Era una tarde de un día cualquiera,
andaba corriendo un atravieso niño
junto a la rivera de un río,
una onda de jebe llevaba consigo.
Una mansa paloma dormía en su nido,
en una rama seca de un espino,
el pequeño cazador la miró con ansias
y caminado a gatas se acercó muy despacio.

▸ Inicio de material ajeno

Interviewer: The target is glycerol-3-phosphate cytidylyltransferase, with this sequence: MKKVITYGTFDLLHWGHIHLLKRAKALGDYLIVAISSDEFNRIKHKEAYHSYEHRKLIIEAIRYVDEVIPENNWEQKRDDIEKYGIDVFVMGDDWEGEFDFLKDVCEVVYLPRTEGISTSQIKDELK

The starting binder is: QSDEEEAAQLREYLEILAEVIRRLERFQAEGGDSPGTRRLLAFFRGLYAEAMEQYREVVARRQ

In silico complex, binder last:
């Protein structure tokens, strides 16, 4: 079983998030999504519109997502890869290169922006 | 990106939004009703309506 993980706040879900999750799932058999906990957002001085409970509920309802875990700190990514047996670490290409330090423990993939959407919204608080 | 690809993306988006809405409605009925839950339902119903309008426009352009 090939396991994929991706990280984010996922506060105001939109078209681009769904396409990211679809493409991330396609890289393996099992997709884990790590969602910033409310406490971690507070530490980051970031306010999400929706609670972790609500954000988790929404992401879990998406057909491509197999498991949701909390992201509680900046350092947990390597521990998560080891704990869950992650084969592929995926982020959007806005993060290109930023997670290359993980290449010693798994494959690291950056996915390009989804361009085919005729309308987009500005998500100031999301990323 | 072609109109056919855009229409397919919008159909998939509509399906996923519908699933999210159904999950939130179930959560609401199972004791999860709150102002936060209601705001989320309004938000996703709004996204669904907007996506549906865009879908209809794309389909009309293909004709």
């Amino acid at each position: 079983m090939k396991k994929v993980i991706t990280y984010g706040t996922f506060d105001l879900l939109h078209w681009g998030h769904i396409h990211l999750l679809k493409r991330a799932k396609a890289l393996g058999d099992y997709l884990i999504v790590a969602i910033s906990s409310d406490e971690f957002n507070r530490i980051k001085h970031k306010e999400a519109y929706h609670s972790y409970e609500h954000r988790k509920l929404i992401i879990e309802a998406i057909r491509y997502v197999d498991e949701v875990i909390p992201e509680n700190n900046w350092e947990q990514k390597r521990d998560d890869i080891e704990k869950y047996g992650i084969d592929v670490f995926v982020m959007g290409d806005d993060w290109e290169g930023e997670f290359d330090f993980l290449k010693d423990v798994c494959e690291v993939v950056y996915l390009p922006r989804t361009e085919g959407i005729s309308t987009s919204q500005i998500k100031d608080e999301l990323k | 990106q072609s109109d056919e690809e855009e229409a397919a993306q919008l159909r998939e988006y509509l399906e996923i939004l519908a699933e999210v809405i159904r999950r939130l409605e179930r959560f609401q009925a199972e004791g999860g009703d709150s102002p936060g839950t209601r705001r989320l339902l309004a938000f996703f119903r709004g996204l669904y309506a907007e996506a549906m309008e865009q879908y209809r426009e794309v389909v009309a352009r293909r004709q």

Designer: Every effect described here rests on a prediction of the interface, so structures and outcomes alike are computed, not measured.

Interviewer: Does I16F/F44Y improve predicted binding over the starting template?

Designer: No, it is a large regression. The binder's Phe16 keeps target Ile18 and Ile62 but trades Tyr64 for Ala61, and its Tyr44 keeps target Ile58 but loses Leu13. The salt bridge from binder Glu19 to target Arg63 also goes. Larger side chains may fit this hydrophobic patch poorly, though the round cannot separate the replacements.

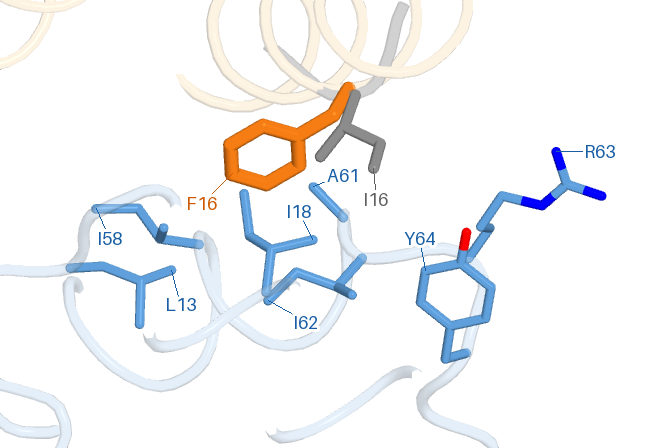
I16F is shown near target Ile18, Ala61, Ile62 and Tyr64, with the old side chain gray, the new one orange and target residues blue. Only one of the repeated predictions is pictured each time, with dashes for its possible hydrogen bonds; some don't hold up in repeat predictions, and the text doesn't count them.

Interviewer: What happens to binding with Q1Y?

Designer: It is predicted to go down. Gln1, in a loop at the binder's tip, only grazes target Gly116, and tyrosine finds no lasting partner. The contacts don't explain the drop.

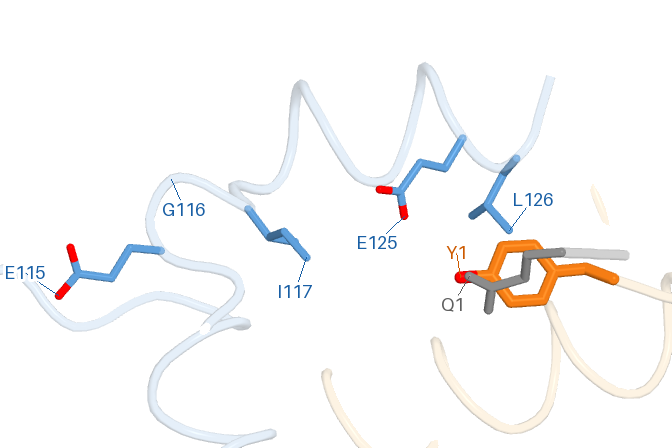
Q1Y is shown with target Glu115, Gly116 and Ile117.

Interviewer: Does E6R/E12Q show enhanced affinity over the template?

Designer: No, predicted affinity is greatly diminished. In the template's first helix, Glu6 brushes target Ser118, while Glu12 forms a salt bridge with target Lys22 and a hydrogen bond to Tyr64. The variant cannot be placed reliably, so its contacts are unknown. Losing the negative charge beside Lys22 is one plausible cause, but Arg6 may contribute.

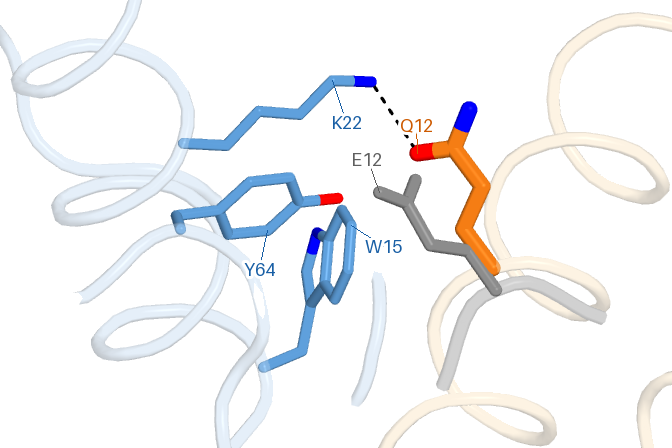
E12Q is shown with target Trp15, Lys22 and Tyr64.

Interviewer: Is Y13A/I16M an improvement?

Sacó la honda y una piedra cogió,
el proyectil certero, el buche perforó,
cayó del nido aleteando herida,
entre la yerba se quería esconder,
levantaba sus alas implorando perdón,
y él sin piedad le arrancó el corazón.
Se marchó con su presa, según él, feliz
corriendo y silbando camino a su hogar.
Dicen que el asesino vuelve al sitio del crimen
a recoger sus rastros y a lavar sus culpas,
y volvió el miserable, al amanecer,
pero al mirar al suelo bajo el nido vacío,
vio dos pichoncitos con sus ojos huecos,
servían de festín a las hormigas.
Sintió un dolor muy grande al ver la escena,
mil veces se maldijo, votó el arma homicida,
ya no fue cazador desde ese día.
Cuando aquel recuerdo a su mente regresa
como un vengador le punza el corazón,
por eso la tristeza hoy es su compañera,
hoy adolorido va cargando ese peso.
Hoy anda su camino espinoso,
hasta se hizo poeta y canta su dolor,
para esconder su culpa con tristes versos
y hasta cuando ríe por dentro llora
porque esa angustia le torturará el alma.